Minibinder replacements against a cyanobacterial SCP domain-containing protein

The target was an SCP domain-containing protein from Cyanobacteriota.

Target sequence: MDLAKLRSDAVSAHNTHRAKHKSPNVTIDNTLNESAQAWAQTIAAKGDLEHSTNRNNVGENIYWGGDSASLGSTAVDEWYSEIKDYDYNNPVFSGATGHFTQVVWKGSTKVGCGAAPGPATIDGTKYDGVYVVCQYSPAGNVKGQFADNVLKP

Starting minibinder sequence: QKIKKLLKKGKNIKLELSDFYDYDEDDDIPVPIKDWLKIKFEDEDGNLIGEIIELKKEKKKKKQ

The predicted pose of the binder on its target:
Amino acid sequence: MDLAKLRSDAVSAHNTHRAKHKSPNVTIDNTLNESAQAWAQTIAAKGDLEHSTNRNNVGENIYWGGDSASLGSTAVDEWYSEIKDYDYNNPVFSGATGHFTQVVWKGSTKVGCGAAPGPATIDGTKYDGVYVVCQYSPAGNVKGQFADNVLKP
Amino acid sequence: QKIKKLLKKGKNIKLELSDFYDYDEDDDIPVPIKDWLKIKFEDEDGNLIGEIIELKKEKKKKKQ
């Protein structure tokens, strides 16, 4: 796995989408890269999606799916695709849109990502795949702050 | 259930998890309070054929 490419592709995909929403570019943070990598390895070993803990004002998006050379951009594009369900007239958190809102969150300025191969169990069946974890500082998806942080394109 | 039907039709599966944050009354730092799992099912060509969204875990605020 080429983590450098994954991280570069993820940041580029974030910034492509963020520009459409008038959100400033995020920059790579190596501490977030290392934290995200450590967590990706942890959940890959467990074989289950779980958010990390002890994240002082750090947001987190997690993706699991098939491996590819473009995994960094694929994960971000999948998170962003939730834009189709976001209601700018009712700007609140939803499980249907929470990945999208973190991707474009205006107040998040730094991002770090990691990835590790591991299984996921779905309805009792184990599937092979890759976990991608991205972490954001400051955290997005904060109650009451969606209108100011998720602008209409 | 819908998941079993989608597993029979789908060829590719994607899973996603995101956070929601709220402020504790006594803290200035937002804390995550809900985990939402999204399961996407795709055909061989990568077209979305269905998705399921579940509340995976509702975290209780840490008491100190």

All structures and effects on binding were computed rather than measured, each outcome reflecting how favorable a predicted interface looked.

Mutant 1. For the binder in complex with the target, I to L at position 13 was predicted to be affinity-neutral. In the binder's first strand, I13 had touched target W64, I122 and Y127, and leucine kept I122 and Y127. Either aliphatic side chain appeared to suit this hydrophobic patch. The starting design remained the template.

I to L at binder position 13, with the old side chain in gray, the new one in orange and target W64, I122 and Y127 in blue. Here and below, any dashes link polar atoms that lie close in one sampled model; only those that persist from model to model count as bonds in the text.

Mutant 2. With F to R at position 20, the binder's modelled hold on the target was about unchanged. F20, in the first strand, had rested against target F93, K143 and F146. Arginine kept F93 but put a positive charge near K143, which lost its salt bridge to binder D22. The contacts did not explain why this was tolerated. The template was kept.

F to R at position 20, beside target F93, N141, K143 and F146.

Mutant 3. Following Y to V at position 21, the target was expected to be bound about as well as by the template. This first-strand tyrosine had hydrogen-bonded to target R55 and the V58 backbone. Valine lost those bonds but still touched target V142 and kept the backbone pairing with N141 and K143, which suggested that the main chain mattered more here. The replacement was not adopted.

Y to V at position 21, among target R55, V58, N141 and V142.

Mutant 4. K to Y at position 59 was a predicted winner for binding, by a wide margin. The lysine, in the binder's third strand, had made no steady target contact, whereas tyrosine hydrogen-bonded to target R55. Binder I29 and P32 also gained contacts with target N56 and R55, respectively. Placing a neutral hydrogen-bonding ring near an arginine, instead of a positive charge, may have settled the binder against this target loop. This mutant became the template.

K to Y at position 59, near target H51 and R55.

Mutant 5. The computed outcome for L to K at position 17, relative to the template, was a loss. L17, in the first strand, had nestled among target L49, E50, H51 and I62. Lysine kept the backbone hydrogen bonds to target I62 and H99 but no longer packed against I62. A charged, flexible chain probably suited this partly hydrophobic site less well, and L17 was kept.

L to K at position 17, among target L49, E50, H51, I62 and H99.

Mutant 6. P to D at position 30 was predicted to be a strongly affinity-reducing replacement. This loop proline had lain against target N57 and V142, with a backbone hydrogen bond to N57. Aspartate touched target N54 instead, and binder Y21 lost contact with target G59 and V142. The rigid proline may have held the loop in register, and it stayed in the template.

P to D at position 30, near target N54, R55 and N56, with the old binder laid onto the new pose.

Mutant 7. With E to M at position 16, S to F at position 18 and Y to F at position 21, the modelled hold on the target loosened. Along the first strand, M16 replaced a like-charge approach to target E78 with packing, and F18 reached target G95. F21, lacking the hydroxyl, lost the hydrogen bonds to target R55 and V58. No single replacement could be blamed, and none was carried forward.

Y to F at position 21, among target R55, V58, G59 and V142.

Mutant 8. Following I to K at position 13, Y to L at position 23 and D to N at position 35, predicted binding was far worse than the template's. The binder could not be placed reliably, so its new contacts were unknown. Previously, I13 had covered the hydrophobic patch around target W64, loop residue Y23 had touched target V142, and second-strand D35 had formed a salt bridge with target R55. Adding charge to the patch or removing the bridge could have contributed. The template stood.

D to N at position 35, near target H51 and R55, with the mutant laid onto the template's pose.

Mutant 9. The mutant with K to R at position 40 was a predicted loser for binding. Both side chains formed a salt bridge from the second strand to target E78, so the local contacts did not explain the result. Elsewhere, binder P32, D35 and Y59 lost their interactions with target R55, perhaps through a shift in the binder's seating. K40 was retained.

- TASK BRIEF
All that is wanted is the set of lines from the one with "Mutant 7. With" through the last line of the entries, both included, output exactly.

- SOLVED EXERCISE
Mutant 7. With E to M at position 16, S to F at position 18 and Y to F at position 21, the modelled hold on the target loosened. Along the first strand, M16 replaced a like-charge approach to target E78 with packing, and F18 reached target G95. F21, lacking the hydroxyl, lost the hydrogen bonds to target R55 and V58. No single replacement could be blamed, and none was carried forward.

Y to F at position 21, among target R55, V58, G59 and V142.

Mutant 8. Following I to K at position 13, Y to L at position 23 and D to N at position 35, predicted binding was far worse than the template's. The binder could not be placed reliably, so its new contacts were unknown. Previously, I13 had covered the hydrophobic patch around target W64, loop residue Y23 had touched target V142, and second-strand D35 had formed a salt bridge with target R55. Adding charge to the patch or removing the bridge could have contributed. The template stood.

D to N at position 35, near target H51 and R55, with the mutant laid onto the template's pose.

Mutant 9. The mutant with K to R at position 40 was a predicted loser for binding. Both side chains formed a salt bridge from the second strand to target E78, so the local contacts did not explain the result. Elsewhere, binder P32, D35 and Y59 lost their interactions with target R55, perhaps through a shift in the binder's seating. K40 was retained.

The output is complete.